§ Task to complete
Each line of the entries below that holds "cannot" is needed, copied in full.

Records from a dataset:
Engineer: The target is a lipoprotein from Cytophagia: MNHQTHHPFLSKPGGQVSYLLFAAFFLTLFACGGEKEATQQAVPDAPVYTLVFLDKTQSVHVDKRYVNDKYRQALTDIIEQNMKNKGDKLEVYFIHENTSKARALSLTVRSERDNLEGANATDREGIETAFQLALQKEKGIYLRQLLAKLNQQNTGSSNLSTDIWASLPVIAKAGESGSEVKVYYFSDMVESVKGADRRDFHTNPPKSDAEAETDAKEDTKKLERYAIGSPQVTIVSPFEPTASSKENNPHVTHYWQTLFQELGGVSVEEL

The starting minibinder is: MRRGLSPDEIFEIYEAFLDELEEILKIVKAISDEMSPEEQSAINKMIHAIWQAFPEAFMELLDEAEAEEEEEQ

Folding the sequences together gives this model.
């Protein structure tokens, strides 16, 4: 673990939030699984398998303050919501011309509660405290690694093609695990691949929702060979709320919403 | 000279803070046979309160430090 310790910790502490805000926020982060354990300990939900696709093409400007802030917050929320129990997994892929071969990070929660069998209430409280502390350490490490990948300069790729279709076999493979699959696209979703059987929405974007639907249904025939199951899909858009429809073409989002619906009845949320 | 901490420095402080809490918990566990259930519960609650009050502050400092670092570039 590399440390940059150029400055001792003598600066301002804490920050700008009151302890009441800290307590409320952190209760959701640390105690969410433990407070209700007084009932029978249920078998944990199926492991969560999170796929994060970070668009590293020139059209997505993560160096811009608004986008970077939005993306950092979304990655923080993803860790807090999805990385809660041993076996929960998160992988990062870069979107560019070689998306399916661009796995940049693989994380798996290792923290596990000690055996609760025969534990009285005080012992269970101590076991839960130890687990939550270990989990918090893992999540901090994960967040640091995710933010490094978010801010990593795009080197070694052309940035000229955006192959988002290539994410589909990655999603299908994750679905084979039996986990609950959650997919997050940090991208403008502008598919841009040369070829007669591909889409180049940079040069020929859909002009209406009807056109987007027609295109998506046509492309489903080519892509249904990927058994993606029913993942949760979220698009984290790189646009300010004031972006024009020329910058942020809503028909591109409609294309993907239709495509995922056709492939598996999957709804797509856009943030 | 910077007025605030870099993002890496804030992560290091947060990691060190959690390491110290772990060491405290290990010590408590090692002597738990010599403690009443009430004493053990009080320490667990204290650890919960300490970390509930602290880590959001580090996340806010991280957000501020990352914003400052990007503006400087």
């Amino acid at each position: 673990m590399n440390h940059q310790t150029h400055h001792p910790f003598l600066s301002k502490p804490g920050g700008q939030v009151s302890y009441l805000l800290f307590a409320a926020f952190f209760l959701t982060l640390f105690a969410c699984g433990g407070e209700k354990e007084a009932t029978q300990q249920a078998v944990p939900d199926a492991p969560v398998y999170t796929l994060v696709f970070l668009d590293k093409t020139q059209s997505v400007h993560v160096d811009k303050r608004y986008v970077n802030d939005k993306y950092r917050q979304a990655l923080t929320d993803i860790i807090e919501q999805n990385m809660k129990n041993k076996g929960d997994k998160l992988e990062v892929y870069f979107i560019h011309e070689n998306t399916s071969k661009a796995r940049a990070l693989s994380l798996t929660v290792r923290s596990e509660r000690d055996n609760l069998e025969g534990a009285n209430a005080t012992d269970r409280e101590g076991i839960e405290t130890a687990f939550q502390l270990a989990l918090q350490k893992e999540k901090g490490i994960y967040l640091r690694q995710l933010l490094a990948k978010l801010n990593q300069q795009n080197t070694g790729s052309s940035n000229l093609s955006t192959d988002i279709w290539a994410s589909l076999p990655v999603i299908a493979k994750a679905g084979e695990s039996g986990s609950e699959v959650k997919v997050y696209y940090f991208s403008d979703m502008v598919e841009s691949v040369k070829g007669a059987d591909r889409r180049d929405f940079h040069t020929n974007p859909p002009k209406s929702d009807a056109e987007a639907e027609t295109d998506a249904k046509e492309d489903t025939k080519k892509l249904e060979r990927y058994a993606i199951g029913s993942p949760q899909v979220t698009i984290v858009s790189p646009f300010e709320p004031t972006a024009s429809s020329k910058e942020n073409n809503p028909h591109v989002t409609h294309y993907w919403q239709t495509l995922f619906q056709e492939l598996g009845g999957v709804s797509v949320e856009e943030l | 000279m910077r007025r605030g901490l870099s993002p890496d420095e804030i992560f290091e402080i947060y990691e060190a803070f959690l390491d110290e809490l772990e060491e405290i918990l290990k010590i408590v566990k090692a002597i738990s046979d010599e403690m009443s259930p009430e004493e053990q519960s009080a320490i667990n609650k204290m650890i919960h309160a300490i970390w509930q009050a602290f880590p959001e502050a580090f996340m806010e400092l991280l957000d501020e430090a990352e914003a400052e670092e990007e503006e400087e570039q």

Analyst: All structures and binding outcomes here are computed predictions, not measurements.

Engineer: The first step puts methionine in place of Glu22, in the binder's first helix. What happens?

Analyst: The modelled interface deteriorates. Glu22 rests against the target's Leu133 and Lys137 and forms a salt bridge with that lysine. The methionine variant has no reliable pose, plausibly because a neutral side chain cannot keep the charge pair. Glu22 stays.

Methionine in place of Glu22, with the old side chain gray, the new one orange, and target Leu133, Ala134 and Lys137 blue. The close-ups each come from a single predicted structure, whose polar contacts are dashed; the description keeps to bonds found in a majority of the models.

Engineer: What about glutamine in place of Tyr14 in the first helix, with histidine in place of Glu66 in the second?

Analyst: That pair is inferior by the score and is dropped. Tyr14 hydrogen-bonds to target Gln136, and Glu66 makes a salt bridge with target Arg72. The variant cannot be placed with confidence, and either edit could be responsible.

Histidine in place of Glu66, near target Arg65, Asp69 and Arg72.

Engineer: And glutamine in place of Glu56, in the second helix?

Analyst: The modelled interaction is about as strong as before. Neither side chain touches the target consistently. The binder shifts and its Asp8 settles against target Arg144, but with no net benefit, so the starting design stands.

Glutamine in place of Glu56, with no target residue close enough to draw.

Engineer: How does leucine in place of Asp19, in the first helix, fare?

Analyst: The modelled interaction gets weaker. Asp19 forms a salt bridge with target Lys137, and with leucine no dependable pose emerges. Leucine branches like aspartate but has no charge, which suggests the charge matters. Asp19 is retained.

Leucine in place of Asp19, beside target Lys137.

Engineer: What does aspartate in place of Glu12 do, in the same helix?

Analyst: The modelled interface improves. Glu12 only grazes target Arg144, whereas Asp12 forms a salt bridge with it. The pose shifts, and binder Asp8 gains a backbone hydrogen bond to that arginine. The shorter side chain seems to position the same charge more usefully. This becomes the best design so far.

§ Solution
Analyst: The modelled interface deteriorates. Glu22 rests against the target's Leu133 and Lys137 and forms a salt bridge with that lysine. The methionine variant has no reliable pose, plausibly because a neutral side chain cannot keep the charge pair. Glu22 stays.
Analyst: That pair is inferior by the score and is dropped. Tyr14 hydrogen-bonds to target Gln136, and Glu66 makes a salt bridge with target Arg72. The variant cannot be placed with confidence, and either edit could be responsible.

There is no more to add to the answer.